Start of INPUT RECORDS

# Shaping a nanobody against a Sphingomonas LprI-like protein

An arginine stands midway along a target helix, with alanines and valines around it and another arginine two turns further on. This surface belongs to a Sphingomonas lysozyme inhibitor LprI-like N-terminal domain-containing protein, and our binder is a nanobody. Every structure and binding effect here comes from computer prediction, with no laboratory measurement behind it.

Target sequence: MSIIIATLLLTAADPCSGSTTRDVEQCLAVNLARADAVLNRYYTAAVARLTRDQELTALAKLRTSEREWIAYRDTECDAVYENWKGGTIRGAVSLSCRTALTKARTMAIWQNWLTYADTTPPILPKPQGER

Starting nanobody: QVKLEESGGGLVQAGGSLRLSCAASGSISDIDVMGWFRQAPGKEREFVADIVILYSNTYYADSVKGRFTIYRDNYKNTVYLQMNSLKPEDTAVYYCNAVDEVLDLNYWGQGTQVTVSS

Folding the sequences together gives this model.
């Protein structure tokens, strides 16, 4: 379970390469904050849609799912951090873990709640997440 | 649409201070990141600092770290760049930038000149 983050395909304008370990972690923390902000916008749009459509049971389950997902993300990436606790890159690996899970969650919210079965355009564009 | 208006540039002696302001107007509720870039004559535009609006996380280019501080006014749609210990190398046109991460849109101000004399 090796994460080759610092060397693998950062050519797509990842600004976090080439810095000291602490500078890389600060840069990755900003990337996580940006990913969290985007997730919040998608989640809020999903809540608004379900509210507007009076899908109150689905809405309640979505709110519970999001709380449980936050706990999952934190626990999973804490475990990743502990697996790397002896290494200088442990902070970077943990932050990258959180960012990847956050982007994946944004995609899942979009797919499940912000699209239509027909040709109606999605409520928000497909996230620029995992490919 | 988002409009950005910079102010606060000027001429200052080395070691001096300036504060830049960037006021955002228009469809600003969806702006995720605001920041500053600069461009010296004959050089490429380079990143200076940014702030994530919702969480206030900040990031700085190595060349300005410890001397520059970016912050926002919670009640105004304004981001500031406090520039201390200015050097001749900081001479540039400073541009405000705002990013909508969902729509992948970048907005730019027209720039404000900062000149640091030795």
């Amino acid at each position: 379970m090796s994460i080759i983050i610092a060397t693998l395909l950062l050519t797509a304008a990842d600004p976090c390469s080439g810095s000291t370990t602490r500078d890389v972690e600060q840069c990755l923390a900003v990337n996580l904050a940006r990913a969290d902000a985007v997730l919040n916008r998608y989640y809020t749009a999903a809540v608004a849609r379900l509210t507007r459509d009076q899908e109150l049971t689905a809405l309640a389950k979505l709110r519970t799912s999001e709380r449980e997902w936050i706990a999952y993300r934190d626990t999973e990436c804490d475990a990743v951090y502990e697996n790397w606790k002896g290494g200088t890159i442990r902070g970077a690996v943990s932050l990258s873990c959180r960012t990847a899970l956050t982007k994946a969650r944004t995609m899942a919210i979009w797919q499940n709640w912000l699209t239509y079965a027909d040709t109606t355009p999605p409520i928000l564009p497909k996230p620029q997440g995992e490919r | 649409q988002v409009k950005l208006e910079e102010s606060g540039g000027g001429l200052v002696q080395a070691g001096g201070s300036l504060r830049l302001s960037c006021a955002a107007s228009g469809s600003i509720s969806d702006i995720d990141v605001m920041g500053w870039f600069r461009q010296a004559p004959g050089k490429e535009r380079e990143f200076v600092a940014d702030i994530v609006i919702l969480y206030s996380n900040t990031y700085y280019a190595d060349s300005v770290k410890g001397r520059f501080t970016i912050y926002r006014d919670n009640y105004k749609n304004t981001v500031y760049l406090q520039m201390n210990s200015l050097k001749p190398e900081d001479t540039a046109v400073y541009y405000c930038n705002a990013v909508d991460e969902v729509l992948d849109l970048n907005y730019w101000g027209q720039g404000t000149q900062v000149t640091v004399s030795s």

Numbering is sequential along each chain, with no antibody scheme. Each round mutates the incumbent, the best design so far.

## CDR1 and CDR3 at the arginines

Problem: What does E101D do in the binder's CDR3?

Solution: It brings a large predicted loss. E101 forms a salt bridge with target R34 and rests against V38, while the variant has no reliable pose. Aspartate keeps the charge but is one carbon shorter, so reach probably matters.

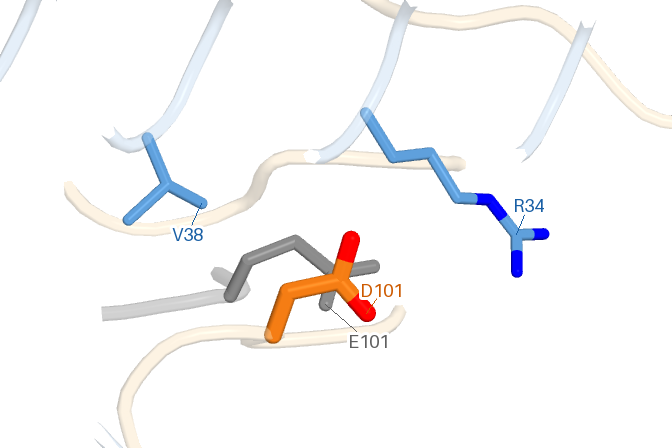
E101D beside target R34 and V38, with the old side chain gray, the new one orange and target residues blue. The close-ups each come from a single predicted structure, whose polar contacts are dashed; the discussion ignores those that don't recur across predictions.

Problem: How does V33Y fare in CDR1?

End of INPUT RECORDS
Start of INPUT RECORDS

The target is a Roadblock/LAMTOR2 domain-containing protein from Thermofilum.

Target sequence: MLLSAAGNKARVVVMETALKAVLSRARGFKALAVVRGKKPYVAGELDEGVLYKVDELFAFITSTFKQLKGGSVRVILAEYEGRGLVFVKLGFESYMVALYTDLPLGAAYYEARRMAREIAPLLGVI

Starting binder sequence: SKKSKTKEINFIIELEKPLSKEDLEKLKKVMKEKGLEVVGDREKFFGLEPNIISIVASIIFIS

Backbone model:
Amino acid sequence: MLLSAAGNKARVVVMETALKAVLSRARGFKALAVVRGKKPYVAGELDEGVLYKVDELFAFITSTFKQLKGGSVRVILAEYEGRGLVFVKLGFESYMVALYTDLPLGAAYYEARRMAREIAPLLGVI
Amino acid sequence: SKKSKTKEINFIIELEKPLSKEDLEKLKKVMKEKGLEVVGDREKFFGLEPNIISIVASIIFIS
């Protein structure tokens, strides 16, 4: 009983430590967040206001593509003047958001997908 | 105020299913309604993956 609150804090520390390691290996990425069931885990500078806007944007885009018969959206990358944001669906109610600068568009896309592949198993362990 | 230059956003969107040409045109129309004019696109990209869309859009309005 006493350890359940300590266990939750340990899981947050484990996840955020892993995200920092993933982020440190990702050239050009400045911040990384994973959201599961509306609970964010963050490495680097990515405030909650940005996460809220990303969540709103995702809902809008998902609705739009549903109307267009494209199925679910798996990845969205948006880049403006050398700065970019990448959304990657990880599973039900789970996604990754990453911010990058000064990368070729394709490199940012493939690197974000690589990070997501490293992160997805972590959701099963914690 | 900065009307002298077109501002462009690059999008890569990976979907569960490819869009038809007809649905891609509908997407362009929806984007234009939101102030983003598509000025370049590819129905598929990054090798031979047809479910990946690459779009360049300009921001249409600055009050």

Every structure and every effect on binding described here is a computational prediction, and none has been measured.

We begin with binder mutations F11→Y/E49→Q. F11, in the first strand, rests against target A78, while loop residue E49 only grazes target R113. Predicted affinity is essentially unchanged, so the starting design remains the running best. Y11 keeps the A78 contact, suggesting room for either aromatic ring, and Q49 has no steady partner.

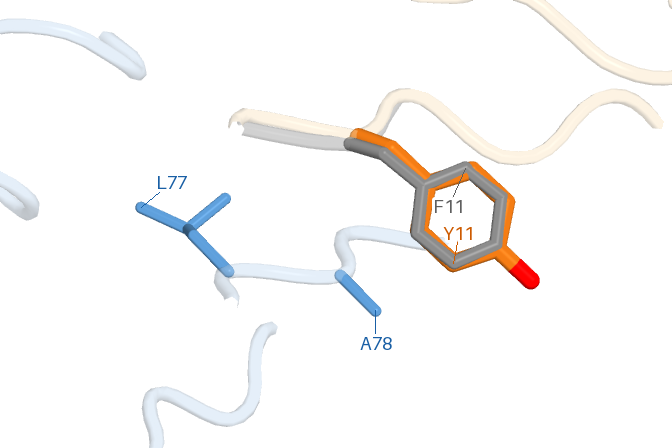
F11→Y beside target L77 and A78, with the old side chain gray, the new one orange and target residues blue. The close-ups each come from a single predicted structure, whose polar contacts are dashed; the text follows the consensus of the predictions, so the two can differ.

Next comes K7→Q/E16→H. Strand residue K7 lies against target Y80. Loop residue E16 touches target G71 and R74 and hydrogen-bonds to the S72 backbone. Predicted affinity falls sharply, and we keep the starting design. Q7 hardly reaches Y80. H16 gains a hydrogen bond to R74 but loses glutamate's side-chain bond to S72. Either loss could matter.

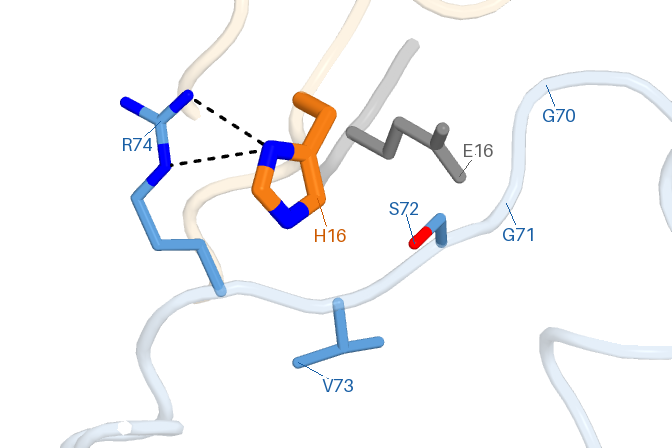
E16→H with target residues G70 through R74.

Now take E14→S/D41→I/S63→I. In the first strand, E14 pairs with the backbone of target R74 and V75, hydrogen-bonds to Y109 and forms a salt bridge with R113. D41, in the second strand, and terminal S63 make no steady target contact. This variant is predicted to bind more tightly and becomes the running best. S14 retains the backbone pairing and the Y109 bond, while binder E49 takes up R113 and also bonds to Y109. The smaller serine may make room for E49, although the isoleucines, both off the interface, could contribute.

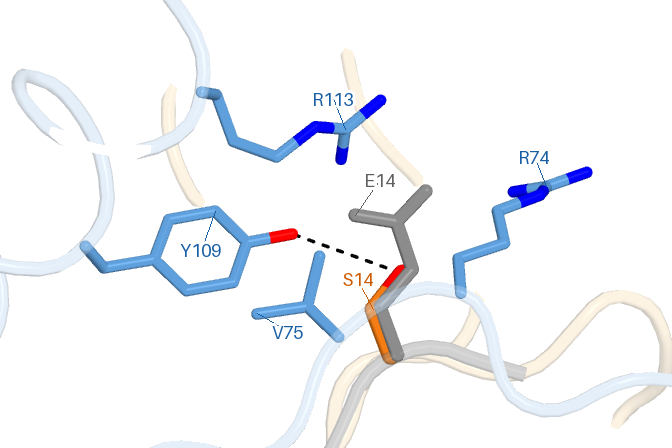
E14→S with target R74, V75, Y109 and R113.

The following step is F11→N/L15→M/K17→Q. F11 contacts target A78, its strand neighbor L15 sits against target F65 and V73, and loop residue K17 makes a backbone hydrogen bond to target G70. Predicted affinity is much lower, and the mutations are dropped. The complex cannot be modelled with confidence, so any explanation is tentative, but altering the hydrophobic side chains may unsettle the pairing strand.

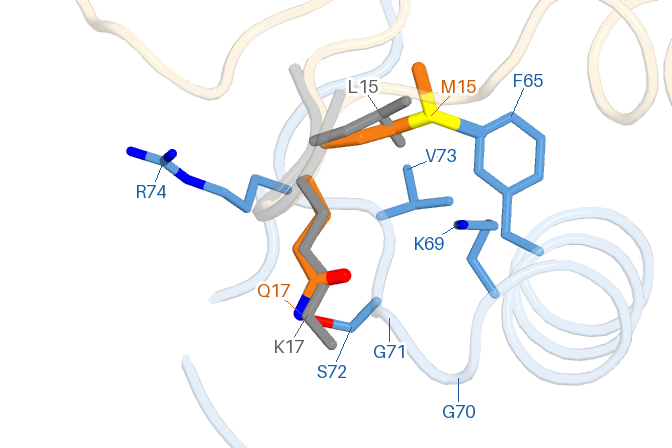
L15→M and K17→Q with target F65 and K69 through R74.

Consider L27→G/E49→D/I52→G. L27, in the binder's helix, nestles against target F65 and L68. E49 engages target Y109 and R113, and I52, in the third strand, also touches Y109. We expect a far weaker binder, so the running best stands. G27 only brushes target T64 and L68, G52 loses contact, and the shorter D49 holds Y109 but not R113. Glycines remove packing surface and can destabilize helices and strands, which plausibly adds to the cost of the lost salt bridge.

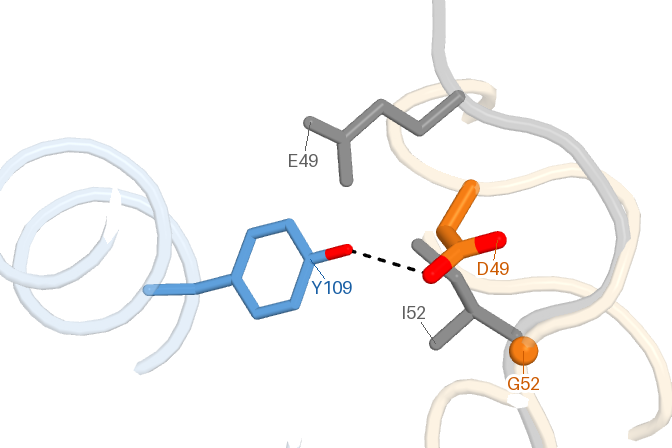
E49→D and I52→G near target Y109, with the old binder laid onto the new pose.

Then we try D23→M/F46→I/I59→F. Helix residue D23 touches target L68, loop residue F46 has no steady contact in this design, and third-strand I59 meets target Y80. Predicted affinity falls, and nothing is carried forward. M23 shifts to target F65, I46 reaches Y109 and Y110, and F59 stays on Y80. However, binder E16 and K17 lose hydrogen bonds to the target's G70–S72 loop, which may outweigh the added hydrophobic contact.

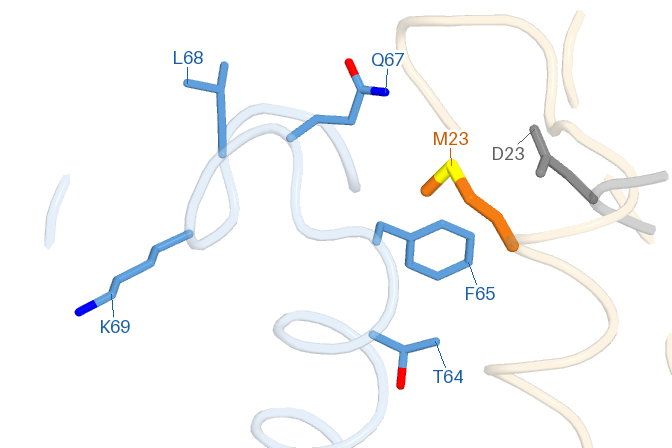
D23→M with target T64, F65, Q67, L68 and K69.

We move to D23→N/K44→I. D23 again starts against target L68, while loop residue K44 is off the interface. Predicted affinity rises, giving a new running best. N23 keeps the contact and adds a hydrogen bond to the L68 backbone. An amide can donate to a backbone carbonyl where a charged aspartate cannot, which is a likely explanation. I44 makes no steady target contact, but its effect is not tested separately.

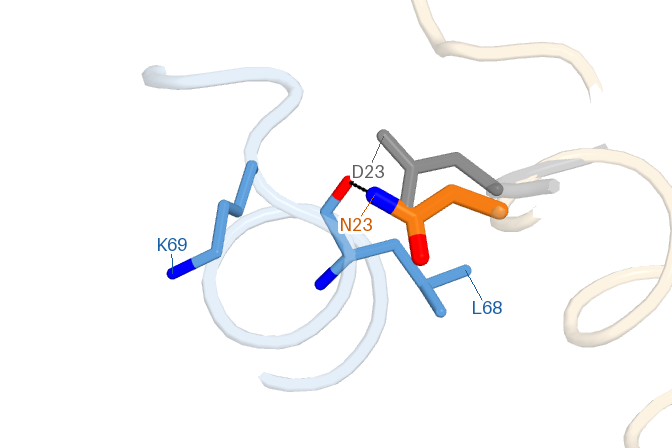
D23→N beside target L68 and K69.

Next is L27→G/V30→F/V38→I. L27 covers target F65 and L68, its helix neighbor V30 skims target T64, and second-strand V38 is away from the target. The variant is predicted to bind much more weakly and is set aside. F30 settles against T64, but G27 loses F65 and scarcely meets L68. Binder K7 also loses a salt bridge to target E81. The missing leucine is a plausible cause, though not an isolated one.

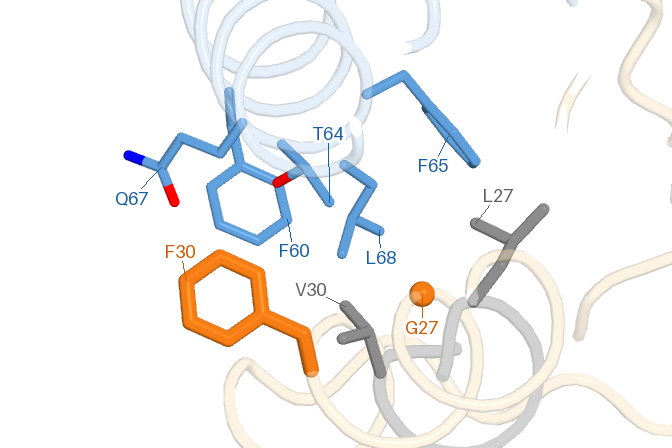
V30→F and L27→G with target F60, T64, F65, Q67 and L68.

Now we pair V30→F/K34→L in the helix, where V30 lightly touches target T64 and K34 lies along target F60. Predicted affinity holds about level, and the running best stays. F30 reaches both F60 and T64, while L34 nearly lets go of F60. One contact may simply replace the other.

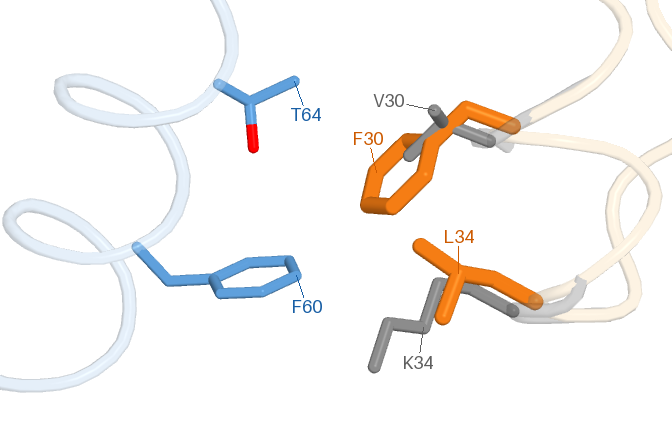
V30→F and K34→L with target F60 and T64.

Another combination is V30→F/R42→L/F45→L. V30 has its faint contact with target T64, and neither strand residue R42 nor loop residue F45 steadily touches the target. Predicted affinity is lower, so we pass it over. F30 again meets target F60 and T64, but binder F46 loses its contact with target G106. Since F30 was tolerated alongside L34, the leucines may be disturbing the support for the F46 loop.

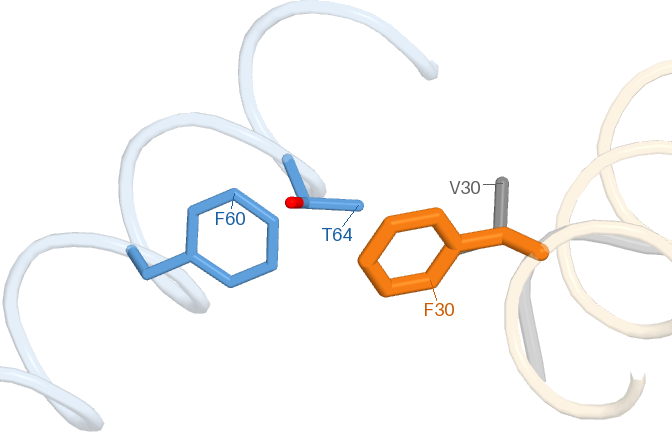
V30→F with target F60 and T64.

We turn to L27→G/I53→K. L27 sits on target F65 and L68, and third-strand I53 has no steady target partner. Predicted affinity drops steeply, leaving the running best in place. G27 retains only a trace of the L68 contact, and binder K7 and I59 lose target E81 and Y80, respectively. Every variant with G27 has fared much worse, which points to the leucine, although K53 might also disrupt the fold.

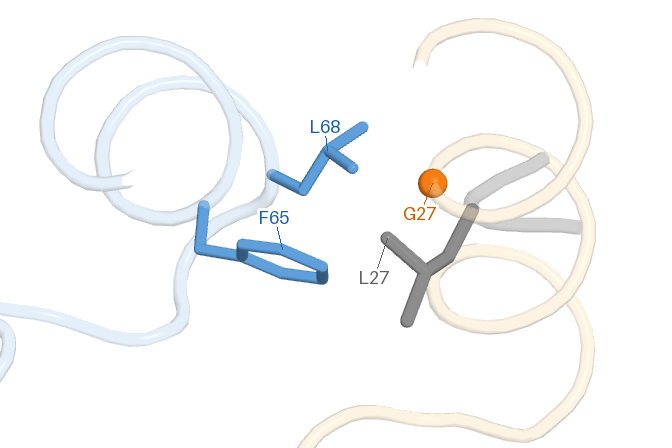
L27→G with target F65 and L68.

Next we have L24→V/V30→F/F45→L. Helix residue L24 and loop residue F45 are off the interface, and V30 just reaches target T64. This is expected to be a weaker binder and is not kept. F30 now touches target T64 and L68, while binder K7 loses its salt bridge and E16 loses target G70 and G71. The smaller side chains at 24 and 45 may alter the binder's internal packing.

End of INPUT RECORDS

■ **PROBLEM DESCRIPTION**: A bare number is required: the count of lines above with the string "containing".

■ **TASK RESPONSE**: 2